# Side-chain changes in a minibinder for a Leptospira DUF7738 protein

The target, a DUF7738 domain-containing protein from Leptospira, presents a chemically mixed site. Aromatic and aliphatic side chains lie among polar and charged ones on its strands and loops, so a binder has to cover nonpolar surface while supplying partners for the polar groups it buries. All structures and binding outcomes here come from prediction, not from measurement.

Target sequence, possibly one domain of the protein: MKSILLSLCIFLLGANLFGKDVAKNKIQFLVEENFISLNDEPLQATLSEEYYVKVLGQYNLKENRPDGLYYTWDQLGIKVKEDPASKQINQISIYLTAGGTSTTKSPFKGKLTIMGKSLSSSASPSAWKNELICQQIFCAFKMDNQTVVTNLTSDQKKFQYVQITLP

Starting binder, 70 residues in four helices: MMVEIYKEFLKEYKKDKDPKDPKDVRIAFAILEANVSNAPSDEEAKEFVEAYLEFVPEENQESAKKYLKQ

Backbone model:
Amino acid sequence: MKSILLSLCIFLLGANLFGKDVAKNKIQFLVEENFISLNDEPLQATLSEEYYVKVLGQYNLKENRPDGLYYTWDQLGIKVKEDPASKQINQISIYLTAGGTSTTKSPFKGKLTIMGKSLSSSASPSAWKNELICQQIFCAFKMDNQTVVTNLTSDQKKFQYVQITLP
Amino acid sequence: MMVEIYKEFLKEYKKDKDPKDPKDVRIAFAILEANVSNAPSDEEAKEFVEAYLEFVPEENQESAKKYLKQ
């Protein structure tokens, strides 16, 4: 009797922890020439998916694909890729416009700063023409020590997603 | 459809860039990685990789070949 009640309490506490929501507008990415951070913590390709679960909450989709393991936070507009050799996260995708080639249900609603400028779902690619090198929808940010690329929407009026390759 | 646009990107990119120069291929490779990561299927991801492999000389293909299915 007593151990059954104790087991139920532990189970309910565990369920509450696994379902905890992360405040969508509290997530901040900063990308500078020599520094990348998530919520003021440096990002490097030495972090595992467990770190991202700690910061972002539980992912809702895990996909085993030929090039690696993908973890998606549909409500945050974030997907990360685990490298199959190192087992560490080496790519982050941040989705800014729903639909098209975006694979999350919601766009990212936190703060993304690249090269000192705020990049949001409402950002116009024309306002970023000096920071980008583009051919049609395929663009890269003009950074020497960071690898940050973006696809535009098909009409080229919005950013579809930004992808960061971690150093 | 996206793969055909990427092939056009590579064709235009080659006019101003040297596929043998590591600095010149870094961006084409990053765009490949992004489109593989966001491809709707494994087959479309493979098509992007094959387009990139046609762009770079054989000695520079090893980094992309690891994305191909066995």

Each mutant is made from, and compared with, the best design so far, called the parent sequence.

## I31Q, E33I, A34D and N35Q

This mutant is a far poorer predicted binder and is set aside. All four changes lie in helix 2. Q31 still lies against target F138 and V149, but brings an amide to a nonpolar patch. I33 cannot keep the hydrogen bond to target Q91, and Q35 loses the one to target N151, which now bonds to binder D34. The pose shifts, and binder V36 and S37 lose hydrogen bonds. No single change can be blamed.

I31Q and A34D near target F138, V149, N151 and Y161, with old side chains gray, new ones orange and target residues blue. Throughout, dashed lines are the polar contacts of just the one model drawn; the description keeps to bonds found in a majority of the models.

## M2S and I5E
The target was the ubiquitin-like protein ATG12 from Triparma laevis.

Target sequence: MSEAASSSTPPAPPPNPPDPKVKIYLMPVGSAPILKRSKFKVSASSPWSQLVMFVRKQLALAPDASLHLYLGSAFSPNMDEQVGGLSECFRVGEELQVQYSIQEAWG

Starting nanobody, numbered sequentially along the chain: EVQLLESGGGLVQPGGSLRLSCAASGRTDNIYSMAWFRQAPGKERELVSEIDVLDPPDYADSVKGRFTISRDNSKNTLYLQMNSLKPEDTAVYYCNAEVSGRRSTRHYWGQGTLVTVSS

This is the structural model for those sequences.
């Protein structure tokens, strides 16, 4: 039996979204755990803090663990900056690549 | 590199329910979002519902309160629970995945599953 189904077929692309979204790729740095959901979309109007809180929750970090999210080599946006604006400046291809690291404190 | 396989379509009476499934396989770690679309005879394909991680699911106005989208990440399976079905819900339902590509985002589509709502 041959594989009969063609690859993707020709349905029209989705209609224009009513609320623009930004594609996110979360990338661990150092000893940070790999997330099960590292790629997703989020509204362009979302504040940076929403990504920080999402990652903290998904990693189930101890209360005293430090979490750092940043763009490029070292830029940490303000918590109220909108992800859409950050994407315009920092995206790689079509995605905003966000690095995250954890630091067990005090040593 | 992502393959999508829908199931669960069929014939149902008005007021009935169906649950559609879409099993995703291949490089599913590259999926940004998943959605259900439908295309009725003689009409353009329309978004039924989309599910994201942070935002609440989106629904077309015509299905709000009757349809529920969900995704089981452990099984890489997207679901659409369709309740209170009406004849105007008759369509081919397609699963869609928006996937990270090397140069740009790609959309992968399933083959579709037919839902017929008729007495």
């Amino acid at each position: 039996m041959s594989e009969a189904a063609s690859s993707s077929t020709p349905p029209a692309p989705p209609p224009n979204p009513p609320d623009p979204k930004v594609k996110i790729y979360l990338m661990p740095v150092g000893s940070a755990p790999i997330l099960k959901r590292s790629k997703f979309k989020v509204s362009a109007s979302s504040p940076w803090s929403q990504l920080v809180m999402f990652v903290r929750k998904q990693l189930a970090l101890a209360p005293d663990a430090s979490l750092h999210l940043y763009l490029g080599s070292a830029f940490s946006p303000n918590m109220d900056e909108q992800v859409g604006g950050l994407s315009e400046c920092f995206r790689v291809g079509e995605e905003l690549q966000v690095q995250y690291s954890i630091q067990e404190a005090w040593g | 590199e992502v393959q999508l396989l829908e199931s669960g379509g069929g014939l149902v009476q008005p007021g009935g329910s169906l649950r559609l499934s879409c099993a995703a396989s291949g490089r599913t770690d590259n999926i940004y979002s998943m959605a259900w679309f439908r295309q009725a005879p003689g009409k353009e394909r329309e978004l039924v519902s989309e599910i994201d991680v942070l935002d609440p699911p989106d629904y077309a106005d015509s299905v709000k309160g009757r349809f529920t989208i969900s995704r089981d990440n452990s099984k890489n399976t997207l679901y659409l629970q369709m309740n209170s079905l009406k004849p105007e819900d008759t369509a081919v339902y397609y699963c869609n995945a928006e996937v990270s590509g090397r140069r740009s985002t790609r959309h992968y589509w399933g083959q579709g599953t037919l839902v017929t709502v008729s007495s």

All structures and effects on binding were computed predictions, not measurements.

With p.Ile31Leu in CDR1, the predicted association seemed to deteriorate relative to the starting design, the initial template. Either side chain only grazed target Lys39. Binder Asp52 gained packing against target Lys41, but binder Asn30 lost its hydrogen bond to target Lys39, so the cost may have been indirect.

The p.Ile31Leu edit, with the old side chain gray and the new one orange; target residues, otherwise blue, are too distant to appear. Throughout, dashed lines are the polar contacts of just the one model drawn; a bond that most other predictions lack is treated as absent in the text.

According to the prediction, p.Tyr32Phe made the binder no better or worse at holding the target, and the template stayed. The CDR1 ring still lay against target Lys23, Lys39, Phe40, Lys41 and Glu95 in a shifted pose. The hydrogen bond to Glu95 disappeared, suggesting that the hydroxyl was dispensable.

================

All lines in the listing above from the line containing "## M2S and I5E" to the line containing "16, 4: 039996979204755990803090663990900056690549", inclusive, should be retyped exactly; no other lines should appear.

# Response to this exercise
## M2S and I5E
The target was the ubiquitin-like protein ATG12 from Triparma laevis.

Target sequence: MSEAASSSTPPAPPPNPPDPKVKIYLMPVGSAPILKRSKFKVSASSPWSQLVMFVRKQLALAPDASLHLYLGSAFSPNMDEQVGGLSECFRVGEELQVQYSIQEAWG

Starting nanobody, numbered sequentially along the chain: EVQLLESGGGLVQPGGSLRLSCAASGRTDNIYSMAWFRQAPGKERELVSEIDVLDPPDYADSVKGRFTISRDNSKNTLYLQMNSLKPEDTAVYYCNAEVSGRRSTRHYWGQGTLVTVSS

This is the structural model for those sequences.
């Protein structure tokens, strides 16, 4: 039996979204755990803090663990900056690549 | 590199329910979002519902309160629970995945599953 189904077929692309979204790729740095959901979309109007809180929750970090999210080599946006604006400046291809690291404190 | 396989379509009476499934396989770690679309005879394909991680699911106005989208990440399976079905819900339902590509985002589509709502 041959594989009969063609690859993707020709349905029209989705209609224009009513609320623009930004594609996110979360990338661990150092000893940070790999997330099960590292790629997703989020509204362009979302504040940076929403990504920080999402990652903290998904990693189930101890209360005293430090979490750092940043763009490029070292830029940490303000918590109220909108992800859409950050994407315009920092995206790689079509995605905003966000690095995250954890630091067990005090040593 | 992502393959999508829908199931669960069929014939149902008005007021009935169906649950559609879409099993995703291949490089599913590259999926940004998943959605259900439908295309009725003689009409353009329309978004039924989309599910994201942070935002609440989106629904077309015509299905709000009757349809529920969900995704089981452990099984890489997207679901659409369709309740209170009406004849105007008759369509081919397609699963869609928006996937990270090397140069740009790609959309992968399933083959579709037919839902017929008729007495």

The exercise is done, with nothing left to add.